*** Task input ***
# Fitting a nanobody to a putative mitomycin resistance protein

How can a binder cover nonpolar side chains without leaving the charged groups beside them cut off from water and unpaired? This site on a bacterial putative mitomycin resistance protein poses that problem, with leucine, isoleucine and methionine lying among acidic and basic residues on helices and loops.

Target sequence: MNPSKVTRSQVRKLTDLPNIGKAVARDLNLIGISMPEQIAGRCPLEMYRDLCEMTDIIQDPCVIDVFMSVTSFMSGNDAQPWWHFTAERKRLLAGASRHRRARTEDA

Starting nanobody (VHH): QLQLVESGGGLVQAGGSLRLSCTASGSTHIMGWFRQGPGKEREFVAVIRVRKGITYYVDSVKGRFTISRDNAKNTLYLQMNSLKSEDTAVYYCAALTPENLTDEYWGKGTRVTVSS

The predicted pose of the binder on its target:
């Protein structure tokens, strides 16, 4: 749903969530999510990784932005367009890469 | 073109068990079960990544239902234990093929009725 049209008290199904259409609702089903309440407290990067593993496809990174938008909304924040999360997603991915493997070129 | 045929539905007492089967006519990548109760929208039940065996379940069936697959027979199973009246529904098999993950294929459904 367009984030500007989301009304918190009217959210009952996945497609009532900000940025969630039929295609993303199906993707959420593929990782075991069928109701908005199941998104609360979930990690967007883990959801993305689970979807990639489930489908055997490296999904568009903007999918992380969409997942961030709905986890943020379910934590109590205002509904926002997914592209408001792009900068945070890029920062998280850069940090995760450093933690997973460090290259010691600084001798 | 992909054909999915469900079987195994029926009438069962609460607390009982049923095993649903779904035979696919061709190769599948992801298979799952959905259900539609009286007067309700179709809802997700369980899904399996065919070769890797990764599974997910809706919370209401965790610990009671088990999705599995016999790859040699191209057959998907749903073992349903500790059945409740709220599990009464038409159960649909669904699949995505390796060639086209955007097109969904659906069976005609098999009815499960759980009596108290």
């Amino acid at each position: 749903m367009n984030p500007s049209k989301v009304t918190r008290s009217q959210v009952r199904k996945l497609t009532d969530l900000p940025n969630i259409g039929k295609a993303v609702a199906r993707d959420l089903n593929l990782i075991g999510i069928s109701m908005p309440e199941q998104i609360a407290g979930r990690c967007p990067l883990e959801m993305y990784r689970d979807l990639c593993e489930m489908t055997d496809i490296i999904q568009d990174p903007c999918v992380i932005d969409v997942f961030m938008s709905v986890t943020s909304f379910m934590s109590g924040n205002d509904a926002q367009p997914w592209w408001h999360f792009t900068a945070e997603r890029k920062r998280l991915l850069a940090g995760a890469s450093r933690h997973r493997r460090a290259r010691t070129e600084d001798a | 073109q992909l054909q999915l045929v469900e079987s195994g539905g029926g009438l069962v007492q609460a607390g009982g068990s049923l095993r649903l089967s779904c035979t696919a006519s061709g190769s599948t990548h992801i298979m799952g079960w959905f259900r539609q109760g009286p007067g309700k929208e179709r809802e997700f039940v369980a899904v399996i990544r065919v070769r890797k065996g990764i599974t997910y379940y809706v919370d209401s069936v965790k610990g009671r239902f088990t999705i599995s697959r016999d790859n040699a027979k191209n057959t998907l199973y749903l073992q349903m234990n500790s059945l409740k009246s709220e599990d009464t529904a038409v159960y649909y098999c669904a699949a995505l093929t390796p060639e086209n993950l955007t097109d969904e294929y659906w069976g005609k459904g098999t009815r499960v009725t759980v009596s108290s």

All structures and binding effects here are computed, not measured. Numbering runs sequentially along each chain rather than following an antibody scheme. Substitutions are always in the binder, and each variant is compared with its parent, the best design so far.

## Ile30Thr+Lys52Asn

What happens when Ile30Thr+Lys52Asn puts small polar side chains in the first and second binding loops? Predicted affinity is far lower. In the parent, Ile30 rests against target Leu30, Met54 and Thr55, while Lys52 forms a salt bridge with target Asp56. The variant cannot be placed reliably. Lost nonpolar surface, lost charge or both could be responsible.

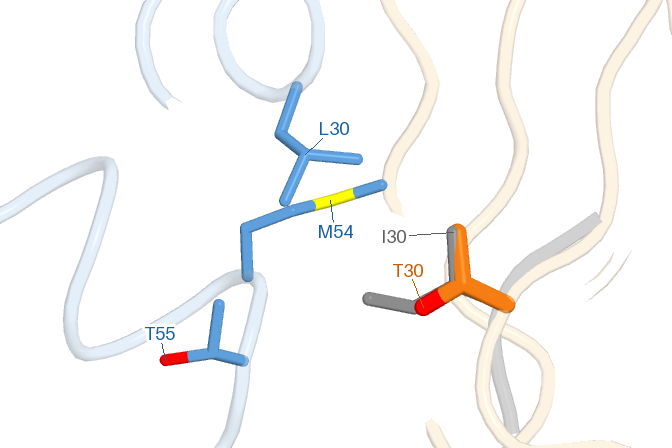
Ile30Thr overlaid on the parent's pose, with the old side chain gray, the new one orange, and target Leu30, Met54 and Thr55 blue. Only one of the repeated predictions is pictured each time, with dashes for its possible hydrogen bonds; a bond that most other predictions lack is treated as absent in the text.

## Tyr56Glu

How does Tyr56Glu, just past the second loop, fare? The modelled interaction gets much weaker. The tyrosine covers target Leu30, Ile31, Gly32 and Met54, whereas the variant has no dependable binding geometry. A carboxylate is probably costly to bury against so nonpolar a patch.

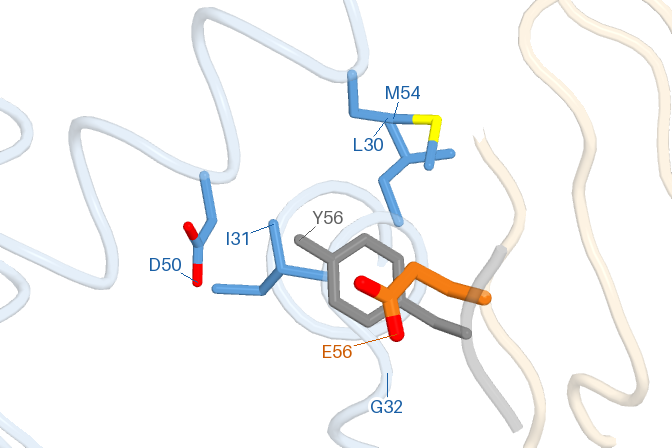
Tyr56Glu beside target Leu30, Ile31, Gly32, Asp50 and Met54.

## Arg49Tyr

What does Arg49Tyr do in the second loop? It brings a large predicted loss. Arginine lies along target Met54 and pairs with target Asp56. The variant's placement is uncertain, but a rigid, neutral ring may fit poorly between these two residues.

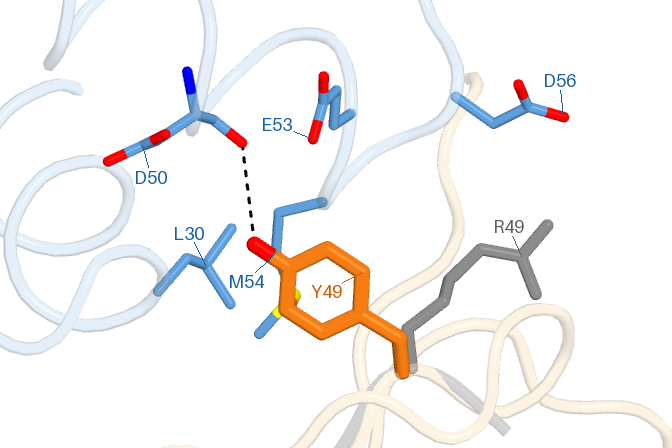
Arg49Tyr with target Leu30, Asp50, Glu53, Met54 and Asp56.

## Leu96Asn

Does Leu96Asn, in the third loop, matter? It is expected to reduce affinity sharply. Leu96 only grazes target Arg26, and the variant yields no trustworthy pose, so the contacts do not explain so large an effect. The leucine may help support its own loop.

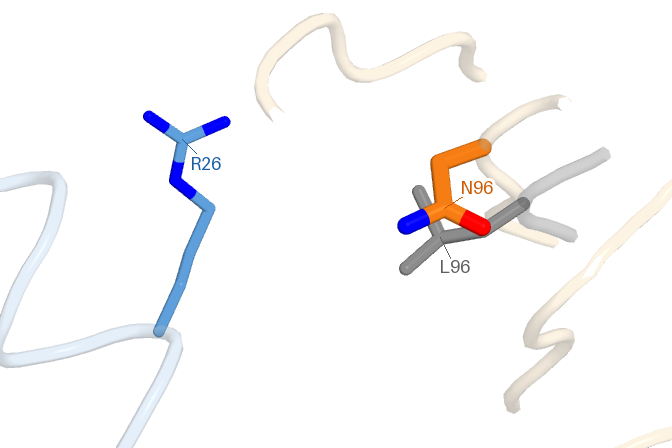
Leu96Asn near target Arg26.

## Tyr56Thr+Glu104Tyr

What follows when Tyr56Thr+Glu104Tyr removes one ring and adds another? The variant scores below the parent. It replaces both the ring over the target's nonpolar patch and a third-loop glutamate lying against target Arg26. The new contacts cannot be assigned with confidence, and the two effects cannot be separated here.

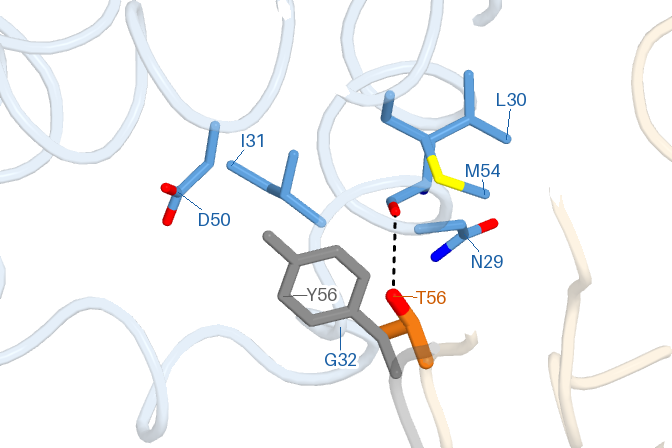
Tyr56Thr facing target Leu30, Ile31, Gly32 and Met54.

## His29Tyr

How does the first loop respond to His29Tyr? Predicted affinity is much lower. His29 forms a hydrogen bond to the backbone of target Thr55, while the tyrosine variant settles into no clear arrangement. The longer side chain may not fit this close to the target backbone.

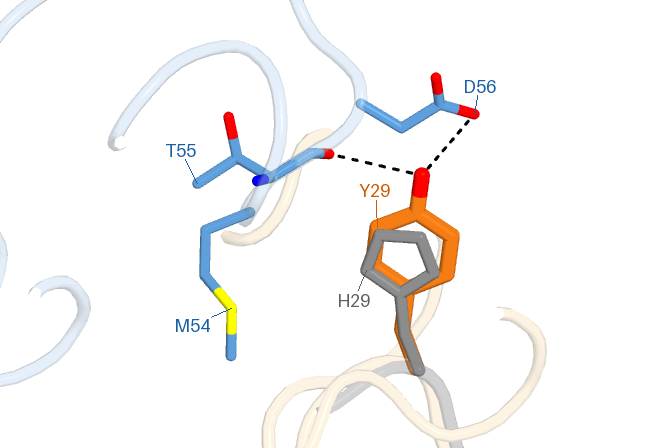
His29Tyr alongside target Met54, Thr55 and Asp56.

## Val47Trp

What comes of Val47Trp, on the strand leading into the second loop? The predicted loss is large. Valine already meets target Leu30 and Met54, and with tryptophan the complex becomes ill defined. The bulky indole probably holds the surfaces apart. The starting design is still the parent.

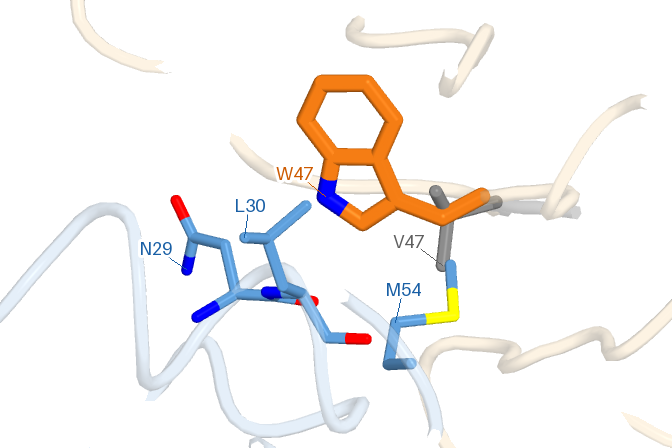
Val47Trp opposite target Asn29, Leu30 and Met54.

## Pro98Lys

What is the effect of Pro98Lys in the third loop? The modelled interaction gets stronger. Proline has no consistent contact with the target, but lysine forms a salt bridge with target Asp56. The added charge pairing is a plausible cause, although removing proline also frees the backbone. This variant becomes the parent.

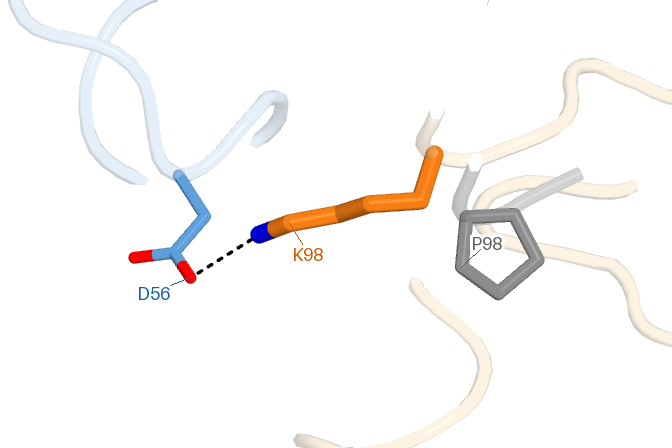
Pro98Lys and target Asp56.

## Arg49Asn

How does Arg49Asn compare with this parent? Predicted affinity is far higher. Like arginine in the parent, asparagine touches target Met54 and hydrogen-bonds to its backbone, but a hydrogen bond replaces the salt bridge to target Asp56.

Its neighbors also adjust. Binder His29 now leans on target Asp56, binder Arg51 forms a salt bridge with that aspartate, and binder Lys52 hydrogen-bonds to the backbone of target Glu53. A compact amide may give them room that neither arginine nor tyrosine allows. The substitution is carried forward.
***
### What needs to be done
When you reach the line containing "Tyr56Thr facing target" in the entries above, begin restating word for word, and stop once the line containing "What comes of" has been given. Omit the pictures.

### Response area
Tyr56Thr facing target Leu30, Ile31, Gly32 and Met54.

## His29Tyr

How does the first loop respond to His29Tyr? Predicted affinity is much lower. His29 forms a hydrogen bond to the backbone of target Thr55, while the tyrosine variant settles into no clear arrangement. The longer side chain may not fit this close to the target backbone.

His29Tyr alongside target Met54, Thr55 and Asp56.

## Val47Trp

What comes of Val47Trp, on the strand leading into the second loop? The predicted loss is large. Valine already meets target Leu30 and Met54, and with tryptophan the complex becomes ill defined. The bulky indole probably holds the surfaces apart. The starting design is still the parent.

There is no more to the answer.